Data extracts
* * * * * * *

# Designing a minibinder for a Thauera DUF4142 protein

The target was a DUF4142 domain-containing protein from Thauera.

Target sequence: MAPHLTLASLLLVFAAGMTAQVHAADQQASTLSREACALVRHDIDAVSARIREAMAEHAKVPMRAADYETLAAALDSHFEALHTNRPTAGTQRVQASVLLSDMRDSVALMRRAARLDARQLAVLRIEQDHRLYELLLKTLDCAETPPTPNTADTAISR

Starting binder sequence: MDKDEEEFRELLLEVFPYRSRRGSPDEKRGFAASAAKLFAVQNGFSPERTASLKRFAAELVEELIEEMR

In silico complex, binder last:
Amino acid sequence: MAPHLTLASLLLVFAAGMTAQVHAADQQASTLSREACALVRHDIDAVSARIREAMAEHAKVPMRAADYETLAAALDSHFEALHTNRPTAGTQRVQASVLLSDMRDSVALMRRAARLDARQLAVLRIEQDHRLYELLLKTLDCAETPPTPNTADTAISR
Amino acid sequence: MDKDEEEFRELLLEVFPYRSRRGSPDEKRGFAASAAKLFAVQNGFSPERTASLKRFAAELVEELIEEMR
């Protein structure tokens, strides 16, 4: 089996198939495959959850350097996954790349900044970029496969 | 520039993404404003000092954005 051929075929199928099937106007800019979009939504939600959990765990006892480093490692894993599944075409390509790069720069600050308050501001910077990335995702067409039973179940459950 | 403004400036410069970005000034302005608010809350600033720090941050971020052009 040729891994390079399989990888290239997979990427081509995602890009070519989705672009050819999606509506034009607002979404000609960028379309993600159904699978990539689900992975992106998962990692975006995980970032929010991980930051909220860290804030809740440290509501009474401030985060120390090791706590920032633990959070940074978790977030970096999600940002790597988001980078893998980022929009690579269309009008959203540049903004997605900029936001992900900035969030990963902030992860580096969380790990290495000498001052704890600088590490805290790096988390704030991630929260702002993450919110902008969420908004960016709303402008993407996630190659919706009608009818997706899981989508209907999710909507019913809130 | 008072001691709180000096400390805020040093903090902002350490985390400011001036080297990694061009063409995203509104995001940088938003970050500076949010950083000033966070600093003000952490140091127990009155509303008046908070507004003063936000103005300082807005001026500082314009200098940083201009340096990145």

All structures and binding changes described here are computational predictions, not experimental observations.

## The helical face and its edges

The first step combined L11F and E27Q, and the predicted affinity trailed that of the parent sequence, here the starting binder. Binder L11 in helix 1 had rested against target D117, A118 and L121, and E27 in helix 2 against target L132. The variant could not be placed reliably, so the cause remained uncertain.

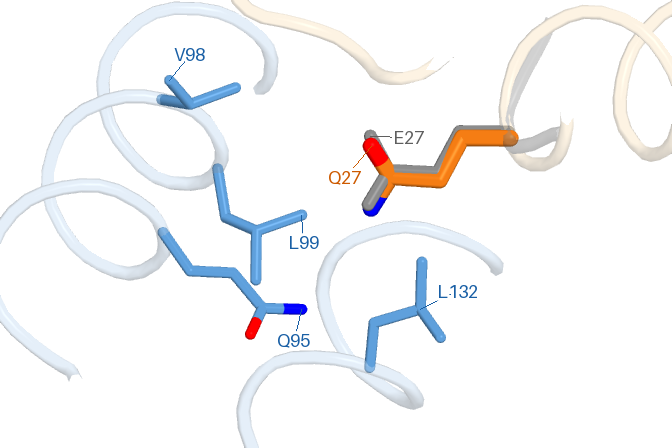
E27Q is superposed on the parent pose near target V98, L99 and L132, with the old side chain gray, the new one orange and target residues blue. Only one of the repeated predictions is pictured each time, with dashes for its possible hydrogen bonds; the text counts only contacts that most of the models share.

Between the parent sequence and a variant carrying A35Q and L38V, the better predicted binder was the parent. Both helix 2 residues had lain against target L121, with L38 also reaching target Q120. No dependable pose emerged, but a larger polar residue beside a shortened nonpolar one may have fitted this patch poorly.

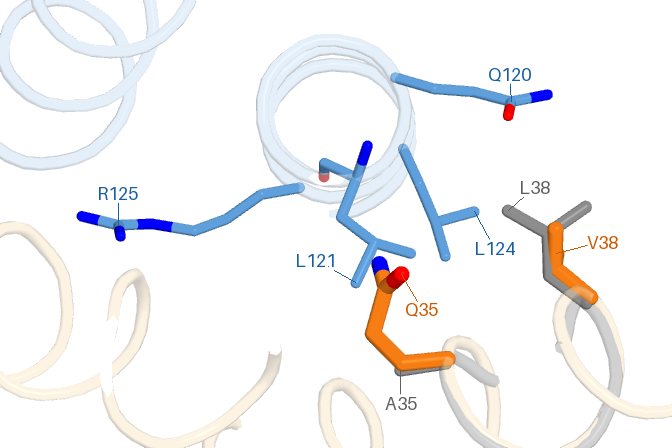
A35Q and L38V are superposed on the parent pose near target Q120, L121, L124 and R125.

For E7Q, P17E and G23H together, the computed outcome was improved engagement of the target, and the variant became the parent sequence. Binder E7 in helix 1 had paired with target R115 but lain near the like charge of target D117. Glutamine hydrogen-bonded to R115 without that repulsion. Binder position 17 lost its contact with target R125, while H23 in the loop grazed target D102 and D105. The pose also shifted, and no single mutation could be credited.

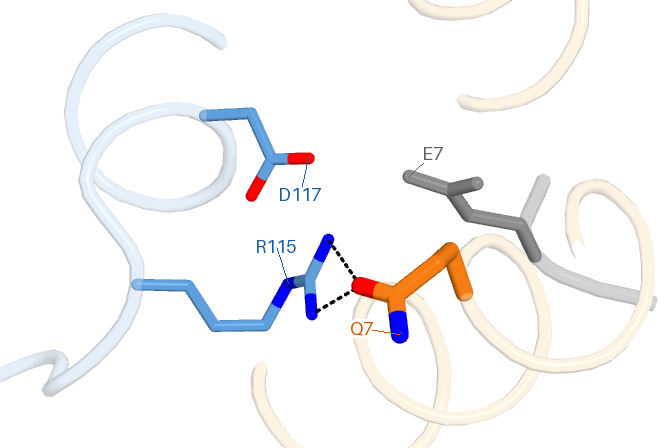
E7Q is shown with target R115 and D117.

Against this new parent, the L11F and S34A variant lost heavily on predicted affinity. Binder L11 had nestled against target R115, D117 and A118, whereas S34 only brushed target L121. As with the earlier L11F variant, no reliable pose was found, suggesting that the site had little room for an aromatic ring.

* * * * * * *

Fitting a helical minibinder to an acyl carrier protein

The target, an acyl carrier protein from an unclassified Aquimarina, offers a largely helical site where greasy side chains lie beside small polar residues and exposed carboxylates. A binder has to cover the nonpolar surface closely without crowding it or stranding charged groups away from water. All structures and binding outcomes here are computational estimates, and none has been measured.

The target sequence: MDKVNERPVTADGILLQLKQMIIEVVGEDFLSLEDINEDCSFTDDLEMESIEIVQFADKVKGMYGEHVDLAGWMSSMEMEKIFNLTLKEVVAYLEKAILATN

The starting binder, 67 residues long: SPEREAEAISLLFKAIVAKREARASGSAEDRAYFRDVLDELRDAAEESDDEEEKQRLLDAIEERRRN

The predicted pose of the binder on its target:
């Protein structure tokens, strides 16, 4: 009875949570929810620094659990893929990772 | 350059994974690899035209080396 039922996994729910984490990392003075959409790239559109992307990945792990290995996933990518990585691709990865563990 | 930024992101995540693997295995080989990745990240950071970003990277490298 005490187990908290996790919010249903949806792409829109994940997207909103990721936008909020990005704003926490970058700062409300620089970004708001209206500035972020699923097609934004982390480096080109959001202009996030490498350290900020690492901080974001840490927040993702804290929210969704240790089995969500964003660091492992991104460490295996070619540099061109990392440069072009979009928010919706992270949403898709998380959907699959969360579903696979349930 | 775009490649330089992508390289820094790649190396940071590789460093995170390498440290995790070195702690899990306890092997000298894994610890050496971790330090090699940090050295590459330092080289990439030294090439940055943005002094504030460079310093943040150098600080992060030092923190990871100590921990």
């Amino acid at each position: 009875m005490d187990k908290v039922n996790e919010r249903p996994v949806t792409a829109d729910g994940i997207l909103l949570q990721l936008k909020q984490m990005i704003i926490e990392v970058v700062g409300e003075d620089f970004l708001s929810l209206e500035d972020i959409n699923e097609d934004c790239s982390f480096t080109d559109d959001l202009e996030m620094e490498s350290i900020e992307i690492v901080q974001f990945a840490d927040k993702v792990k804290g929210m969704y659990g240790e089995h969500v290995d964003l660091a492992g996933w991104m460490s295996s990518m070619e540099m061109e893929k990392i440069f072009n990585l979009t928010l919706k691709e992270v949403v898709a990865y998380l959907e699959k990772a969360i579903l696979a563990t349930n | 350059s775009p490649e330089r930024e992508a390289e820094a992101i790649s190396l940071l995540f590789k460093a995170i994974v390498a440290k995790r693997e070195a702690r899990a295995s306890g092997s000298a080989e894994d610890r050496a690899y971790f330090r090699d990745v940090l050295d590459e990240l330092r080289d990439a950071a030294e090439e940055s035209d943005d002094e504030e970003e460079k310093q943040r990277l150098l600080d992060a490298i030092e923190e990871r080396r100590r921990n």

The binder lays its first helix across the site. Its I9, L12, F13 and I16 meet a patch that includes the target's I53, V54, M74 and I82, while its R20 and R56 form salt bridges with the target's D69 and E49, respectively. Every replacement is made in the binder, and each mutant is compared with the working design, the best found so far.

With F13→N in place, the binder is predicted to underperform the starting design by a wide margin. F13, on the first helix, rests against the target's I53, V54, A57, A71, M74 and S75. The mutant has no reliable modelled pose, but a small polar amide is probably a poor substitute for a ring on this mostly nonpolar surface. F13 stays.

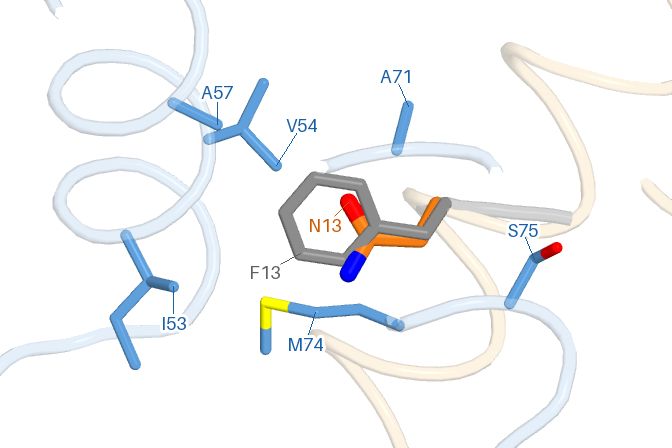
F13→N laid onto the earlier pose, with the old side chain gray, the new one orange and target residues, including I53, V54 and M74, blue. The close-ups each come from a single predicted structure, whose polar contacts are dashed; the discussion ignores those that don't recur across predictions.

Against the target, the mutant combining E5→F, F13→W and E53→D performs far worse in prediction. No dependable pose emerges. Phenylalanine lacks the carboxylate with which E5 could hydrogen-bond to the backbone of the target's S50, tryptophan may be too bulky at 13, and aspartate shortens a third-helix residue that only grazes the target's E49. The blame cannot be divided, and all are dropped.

* * * * * * *

Your task is to copy each line from the material above that includes the word "gray".

Exercise result
E27Q is superposed on the parent pose near target V98, L99 and L132, with the old side chain gray, the new one orange and target residues blue. Only one of the repeated predictions is pictured each time, with dashes for its possible hydrogen bonds; the text counts only contacts that most of the models share.
F13→N laid onto the earlier pose, with the old side chain gray, the new one orange and target residues, including I53, V54 and M74, blue. The close-ups each come from a single predicted structure, whose polar contacts are dashed; the discussion ignores those that don't recur across predictions.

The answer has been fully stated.